_ASSIGNED TASK_. Could you repeat the entries below exactly, but only from the line with "Predicted affinity is about" through the line with "## The start of helix 3", and without any picture?

_PROVIDED RECORDS_.
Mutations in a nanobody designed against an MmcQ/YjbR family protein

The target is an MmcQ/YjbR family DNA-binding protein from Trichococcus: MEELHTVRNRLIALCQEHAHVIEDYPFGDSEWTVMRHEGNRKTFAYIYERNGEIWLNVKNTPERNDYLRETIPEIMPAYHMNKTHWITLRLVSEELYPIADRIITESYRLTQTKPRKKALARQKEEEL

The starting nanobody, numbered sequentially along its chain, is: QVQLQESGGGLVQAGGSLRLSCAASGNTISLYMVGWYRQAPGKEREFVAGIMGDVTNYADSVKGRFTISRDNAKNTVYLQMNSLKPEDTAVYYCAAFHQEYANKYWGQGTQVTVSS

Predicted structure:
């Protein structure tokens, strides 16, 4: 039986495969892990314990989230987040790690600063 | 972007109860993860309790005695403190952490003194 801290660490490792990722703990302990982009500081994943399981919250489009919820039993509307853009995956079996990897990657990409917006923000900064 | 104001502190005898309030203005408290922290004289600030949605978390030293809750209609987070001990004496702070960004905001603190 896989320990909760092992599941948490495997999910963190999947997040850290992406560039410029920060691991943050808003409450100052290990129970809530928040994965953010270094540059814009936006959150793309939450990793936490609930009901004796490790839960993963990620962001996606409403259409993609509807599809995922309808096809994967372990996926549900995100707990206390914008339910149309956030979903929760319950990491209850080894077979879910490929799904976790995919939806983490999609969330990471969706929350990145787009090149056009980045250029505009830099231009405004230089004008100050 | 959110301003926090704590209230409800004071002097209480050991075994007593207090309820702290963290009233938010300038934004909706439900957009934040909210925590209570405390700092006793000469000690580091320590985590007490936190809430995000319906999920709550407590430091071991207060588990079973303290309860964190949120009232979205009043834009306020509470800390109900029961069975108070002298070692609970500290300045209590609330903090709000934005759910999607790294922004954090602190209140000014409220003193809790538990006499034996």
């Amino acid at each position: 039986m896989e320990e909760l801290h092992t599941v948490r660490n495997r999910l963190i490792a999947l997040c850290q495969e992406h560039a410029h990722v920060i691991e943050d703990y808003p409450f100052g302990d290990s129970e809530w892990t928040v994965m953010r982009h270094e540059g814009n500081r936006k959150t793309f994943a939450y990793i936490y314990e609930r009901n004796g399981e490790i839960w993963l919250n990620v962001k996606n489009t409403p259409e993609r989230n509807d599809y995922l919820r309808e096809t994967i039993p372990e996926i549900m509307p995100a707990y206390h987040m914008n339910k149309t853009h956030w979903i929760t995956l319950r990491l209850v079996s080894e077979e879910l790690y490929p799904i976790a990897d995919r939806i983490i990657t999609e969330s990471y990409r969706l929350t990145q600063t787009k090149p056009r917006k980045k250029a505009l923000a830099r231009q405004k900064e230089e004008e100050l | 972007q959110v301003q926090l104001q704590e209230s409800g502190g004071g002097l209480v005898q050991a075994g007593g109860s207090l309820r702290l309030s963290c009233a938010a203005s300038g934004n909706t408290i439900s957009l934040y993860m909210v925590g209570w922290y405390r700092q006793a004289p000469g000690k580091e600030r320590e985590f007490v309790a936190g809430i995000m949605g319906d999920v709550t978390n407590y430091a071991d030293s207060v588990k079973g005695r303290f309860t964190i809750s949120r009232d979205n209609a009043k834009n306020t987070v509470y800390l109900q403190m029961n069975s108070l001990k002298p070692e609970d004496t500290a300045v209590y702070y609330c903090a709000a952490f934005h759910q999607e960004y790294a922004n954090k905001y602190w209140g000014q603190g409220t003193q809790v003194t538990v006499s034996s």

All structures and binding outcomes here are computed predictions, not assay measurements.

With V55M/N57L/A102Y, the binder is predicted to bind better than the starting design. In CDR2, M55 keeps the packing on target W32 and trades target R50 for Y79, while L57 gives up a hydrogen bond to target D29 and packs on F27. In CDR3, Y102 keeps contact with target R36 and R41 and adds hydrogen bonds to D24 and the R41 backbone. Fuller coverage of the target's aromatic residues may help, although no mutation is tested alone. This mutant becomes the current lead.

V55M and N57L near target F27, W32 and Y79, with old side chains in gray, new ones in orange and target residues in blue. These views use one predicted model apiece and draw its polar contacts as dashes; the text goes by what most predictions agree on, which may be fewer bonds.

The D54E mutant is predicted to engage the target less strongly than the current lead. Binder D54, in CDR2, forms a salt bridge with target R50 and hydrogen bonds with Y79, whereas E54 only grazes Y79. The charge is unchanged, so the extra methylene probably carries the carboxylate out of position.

--

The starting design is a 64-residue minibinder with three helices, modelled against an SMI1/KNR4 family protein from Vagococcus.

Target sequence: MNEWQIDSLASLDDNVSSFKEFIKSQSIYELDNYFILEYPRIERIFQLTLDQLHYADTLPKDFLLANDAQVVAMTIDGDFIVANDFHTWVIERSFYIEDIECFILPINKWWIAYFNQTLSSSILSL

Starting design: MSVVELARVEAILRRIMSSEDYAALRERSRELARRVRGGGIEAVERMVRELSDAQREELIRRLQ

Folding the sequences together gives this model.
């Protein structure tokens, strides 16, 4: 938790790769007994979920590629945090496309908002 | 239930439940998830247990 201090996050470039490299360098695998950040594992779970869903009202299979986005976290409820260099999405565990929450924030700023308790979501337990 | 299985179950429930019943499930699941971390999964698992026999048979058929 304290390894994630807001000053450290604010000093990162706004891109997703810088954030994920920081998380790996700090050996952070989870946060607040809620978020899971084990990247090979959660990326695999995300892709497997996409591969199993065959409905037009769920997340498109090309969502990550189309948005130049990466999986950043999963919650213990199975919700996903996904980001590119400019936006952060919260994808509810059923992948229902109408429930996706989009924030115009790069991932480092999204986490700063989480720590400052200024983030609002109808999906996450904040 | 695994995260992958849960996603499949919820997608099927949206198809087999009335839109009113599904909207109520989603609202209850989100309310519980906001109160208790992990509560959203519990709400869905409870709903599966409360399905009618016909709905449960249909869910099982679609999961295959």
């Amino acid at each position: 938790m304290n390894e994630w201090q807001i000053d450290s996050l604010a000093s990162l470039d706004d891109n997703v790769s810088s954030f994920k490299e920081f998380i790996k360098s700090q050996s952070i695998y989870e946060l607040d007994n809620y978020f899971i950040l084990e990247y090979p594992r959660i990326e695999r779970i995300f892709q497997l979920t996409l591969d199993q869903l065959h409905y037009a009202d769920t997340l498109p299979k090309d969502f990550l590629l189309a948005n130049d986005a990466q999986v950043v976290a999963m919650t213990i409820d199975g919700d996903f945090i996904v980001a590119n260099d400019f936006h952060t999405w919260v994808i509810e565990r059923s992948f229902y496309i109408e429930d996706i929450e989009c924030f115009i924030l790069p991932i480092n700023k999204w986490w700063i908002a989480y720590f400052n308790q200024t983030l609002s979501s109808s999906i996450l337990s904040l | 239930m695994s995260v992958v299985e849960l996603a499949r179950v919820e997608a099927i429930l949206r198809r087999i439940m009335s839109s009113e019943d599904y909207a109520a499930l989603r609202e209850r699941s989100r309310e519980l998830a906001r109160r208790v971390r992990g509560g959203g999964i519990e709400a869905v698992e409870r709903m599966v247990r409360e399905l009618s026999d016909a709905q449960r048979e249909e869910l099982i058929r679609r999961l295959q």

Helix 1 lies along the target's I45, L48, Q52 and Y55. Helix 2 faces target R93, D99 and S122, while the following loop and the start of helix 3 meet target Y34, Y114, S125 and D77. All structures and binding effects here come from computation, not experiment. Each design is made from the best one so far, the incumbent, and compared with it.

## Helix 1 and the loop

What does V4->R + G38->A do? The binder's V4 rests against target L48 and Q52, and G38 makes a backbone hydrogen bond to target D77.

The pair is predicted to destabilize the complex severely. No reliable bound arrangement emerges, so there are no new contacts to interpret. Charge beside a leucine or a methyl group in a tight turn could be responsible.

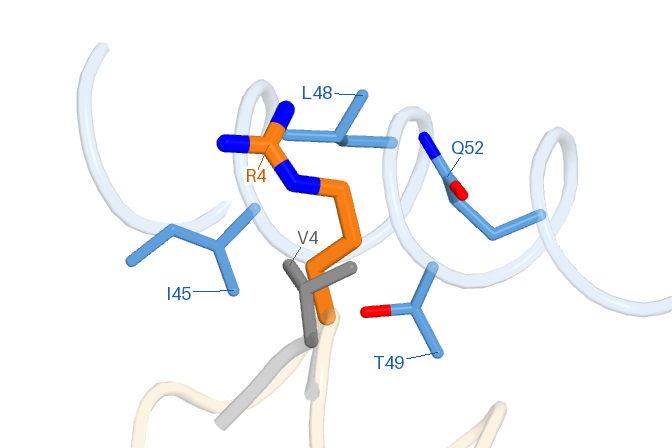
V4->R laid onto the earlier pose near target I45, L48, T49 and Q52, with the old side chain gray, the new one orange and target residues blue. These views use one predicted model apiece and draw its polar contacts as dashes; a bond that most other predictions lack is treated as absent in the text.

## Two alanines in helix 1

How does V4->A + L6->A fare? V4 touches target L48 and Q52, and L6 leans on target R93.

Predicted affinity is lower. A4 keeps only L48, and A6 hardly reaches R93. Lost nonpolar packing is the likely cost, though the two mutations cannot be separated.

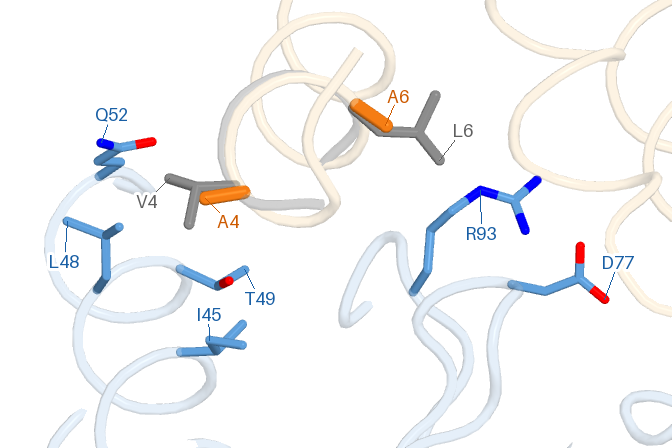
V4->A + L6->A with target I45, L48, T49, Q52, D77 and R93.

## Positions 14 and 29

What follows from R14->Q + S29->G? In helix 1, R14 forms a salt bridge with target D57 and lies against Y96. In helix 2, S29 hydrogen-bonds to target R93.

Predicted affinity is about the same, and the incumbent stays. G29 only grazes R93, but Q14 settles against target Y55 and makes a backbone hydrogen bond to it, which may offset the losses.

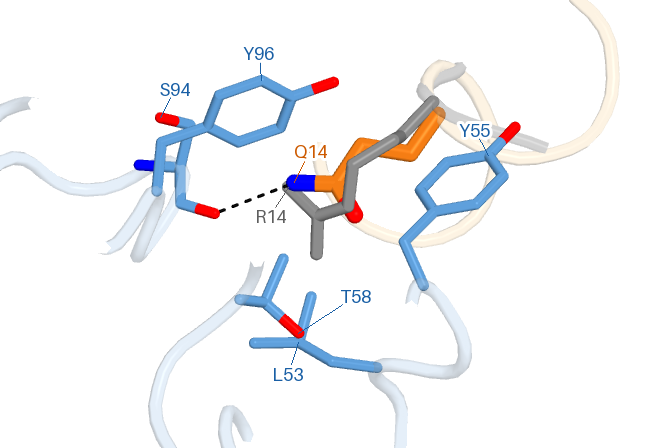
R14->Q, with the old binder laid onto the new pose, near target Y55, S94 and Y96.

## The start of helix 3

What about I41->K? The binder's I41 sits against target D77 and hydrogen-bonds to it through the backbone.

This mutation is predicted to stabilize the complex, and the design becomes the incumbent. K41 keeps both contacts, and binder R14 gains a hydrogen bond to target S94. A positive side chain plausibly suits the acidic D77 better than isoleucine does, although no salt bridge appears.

_YOUR SOLUTION_.
Predicted affinity is about the same, and the incumbent stays. G29 only grazes R93, but Q14 settles against target Y55 and makes a backbone hydrogen bond to it, which may offset the losses.

R14->Q, with the old binder laid onto the new pose, near target Y55, S94 and Y96.

## The start of helix 3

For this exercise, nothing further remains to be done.